GMC commissions revalidation review ahead of 2017 overhaul

The GMC has commissioned a review of revalidation ahead of a planned revamp of the process from 2017.

GMC revalidation advisory board chairman Sir Keith Pearson will lead the review, which will consider evidence from across the UK about how the process has worked and suggest changes to improve it.

The review will consider GMC data on revalidation and complaints, research on revalidation and appraisal, and feedback from responsible officers, unions, the government and patients.

GPonline reported last year that the GMC was on track to meet its target of revalidating all GPs on its register when the process began in December 2012 by the end of March 2016.

But pressure from doctors to reform revalidation has been growing. Earlier this year GPs at the special LMCs conference, convened to discuss solutions to the GP crisis, rejected a call to suspend revalidation but demanded steps to simplify the process.

GP revalidation workload

Speakers argued that there was no evidence to support revalidation, and that the process would not have caught serial killer Harold Shipman.

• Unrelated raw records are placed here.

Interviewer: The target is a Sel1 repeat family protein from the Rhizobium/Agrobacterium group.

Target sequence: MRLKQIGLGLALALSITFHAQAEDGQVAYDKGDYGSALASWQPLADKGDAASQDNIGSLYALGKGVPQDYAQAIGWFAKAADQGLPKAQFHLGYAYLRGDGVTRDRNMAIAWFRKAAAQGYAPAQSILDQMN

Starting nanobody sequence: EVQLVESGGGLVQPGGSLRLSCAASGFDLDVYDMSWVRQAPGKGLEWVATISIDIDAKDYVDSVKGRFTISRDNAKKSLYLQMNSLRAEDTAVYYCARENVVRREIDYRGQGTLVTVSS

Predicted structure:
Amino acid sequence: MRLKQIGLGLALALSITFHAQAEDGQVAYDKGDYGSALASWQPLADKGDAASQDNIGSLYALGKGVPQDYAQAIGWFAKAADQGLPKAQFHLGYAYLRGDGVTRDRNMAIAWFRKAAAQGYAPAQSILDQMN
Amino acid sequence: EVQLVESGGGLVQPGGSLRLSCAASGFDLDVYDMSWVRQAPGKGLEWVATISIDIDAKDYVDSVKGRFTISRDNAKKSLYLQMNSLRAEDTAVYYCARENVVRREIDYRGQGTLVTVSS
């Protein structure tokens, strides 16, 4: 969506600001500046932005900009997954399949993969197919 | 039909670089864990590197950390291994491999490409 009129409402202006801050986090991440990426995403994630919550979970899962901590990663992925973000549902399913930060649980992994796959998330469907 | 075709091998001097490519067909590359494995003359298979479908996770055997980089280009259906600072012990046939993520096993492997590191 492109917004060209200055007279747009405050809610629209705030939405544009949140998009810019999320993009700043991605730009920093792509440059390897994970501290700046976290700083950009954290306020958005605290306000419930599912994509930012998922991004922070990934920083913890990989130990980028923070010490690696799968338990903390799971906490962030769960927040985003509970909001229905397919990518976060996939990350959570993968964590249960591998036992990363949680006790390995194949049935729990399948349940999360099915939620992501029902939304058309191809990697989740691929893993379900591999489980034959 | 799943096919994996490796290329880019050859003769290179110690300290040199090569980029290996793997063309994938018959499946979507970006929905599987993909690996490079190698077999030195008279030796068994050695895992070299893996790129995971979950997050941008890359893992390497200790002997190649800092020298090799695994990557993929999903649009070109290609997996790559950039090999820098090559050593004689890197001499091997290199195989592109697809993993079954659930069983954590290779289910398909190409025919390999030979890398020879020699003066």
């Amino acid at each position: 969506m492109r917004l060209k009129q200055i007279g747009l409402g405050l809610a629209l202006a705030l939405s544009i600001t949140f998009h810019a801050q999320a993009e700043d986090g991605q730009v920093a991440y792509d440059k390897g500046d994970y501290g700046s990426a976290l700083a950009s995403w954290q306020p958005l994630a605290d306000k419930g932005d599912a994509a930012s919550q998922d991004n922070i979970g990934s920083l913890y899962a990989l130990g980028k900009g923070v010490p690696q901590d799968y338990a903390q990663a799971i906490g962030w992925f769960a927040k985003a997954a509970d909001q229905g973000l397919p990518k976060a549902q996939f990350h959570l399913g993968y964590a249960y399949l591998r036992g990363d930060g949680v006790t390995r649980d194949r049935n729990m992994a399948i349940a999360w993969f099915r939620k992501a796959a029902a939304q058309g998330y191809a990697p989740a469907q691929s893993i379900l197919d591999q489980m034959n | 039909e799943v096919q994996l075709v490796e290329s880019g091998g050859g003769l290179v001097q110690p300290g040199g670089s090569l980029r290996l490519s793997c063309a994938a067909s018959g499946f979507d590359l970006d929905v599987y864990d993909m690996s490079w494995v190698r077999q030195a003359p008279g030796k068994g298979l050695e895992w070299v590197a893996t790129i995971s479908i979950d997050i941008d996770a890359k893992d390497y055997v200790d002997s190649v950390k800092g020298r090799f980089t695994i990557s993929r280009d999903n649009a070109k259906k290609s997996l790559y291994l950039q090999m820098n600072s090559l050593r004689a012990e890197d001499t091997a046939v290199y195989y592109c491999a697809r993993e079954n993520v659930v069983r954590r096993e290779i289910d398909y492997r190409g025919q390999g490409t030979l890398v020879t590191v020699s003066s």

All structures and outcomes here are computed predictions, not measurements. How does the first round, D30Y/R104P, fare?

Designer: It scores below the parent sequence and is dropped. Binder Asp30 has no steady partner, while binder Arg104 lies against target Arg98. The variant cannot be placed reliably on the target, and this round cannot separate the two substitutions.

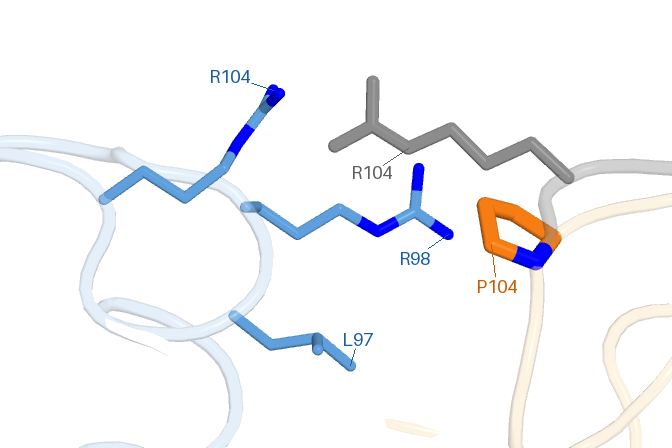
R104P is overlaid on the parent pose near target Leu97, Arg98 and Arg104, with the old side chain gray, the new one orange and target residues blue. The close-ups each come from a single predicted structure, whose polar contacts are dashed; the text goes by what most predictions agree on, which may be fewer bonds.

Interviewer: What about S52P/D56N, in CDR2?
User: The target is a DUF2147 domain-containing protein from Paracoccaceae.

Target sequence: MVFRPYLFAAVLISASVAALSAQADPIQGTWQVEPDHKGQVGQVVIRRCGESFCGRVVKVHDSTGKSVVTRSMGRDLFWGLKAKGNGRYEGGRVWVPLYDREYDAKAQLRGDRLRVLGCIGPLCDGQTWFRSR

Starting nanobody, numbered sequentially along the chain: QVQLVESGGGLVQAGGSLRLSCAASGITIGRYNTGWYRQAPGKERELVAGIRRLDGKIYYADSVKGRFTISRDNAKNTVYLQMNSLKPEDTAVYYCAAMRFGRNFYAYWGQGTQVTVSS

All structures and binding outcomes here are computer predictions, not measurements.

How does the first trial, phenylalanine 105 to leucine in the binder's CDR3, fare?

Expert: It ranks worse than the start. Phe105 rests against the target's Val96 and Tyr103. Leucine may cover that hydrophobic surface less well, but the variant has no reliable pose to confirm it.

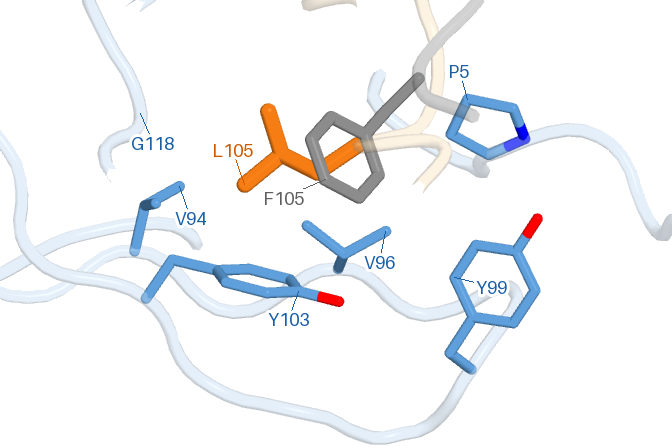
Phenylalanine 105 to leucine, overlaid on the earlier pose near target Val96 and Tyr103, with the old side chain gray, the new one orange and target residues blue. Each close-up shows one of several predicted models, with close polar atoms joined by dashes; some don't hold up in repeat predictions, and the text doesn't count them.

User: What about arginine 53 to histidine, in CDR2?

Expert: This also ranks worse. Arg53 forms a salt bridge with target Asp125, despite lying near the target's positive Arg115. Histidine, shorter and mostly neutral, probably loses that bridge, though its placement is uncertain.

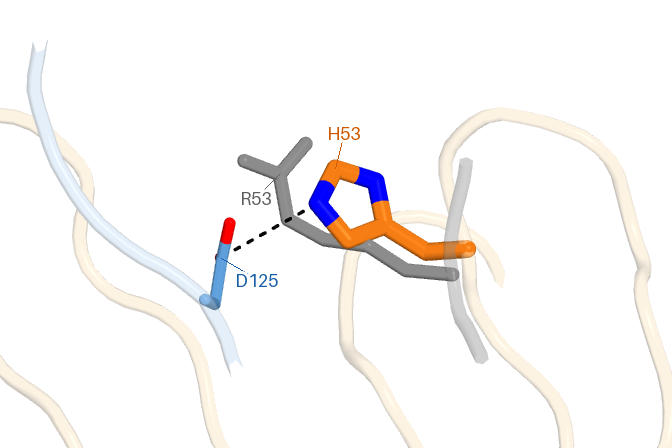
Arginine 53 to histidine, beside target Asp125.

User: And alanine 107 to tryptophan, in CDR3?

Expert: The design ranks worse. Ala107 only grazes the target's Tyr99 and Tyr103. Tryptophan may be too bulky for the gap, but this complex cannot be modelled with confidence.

Others said the process was too onerous, and blamed it for persuading some older GPs to retire rather than deal with the extra bureaucracy.

A statement from the GMC said that an 'interim evaluation of revalidation, being produced by an independent UK-wide collaboration of researchers, under the name UMbRELLA, is due to be published during the spring and will be a key element in the evidence reviewed'.

Last week, GPonline revealed that the RCGP planned to overhaul its guidance on collecting CPD points as part of the revalidation process.

The college hopes to simplify revalidation through changes including the removal of a mechanism that allows GPs to double CPD points by demonstrating 'impact'.